Lei 10.406/2002 – Acesso em 02/03/2026
O Artigo 1.262 do Código Civil de 2002 estabelece uma importante remissão normativa, determinando que se apliquem à usucapião de coisas móveis as disposições contidas nos artigos 1.243 e 1.244 do mesmo diploma legal. Essa remissão é crucial para a compreensão do instituto da usucapião mobiliária, que, embora possua requisitos específicos (arts. 1.260 e 1.261 do CC), se beneficia da complementação de regras gerais da usucapião de bens imóveis, garantindo coerência e completude ao sistema.
A aplicação dos artigos 1.243 e 1.244 à usucapião de bens móveis implica, respectivamente, a possibilidade de o possuidor acrescentar à sua posse a dos seus antecessores (accessio possessionis e successio possessionis) e a vedação de contagem do prazo de posse contra os absolutamente incapazes, bem como a suspensão ou interrupção da prescrição aquisitiva nas hipóteses legais.

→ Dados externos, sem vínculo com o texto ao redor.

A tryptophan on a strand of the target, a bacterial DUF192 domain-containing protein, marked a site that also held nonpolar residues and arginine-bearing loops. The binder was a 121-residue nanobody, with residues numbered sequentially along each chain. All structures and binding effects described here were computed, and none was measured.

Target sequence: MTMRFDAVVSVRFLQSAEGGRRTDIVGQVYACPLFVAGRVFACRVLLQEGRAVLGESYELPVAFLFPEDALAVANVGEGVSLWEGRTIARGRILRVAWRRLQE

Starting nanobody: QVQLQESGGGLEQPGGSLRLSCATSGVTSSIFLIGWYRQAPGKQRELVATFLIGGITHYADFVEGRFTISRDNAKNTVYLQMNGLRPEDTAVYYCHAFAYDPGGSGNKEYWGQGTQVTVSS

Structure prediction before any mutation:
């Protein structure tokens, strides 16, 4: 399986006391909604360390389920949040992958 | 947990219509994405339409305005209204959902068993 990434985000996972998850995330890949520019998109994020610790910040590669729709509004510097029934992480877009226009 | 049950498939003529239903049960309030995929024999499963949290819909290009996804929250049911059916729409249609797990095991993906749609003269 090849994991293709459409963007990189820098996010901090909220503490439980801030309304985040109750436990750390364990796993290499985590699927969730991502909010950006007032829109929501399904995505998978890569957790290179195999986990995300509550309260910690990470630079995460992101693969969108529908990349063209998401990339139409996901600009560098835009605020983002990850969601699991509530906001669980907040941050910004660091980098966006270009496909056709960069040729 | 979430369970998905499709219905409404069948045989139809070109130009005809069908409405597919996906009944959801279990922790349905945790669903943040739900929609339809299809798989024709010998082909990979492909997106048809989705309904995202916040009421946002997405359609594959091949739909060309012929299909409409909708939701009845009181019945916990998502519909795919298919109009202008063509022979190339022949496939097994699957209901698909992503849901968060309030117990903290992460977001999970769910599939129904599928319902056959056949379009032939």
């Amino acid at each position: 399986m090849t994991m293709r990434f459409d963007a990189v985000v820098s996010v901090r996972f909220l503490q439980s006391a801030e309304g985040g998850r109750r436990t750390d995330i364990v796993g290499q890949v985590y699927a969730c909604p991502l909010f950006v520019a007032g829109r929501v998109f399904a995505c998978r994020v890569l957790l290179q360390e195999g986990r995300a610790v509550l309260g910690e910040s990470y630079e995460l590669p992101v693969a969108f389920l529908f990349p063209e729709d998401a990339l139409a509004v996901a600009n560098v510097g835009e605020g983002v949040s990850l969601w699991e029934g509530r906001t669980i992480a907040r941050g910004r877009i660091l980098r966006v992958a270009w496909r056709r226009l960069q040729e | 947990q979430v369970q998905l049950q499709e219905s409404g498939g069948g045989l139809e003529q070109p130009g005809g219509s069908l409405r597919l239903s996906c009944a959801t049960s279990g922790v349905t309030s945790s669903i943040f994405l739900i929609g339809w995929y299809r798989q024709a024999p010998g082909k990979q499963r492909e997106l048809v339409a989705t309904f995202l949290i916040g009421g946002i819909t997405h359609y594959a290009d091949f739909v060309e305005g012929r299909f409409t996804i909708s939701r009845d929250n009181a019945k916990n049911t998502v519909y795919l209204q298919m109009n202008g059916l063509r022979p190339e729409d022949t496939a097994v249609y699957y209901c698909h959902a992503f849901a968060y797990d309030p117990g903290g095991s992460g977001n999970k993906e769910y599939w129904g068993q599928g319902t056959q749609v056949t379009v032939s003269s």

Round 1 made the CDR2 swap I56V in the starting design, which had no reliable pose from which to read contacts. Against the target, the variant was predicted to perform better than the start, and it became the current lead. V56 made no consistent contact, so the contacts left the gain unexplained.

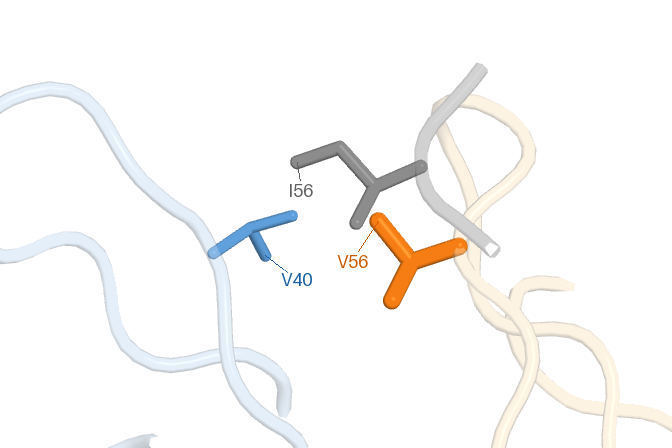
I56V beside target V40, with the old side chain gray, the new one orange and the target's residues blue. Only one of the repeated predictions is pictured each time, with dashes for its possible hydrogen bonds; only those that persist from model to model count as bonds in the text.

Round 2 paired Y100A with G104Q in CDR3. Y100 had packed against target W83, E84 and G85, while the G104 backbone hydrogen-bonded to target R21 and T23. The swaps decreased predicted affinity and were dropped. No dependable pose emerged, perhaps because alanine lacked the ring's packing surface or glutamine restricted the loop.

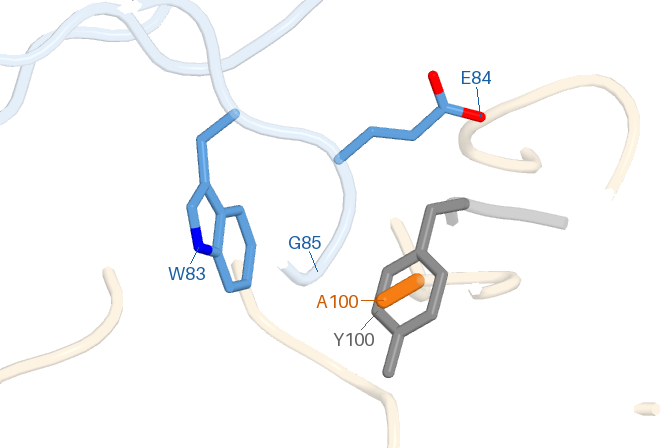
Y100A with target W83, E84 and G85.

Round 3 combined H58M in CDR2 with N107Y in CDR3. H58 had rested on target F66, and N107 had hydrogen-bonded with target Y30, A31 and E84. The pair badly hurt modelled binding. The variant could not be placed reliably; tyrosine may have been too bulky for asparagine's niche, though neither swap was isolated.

Essa extensão é fundamental para a análise de casos práticos envolvendo a aquisição originária de bens móveis, como veículos, obras de arte ou joias, onde a cadeia possessória e as condições subjetivas dos envolvidos são determinantes.
Doutrinariamente, discute-se a extensão dessa aplicação subsidiária, especialmente quanto à necessidade de posse mansa e pacífica e ânimo de dono, que são elementos intrínsecos à usucapião em geral, mas que ganham contornos específicos na usucapião mobiliária. A jurisprudência, por sua vez, tem consolidado o entendimento de que a remissão do art. 1.262 não desnatura a autonomia da usucapião de móveis, mas a aprimora, preenchendo lacunas e conferindo maior segurança jurídica. Conforme análises realizadas pelo sistema de inteligência artificial jurídica Redizz, que mapeia a legislação brasileira, a interpretação sistemática desses dispositivos é essencial para evitar distorções na aplicação do direito.
Para a advocacia, a compreensão aprofundada do Art. 1.262 e seus artigos remetidos é vital na elaboração de teses defensivas ou propositivas em ações de usucapião de bens móveis. A correta identificação da cadeia possessória, a verificação de causas suspensivas ou interruptivas do prazo e a análise da capacidade das partes envolvidas são aspectos práticos que podem definir o sucesso ou insucesso de uma demanda. A complexidade reside na prova da posse e seus atributos, que muitas vezes carece de formalidades como as exigidas para bens imóveis.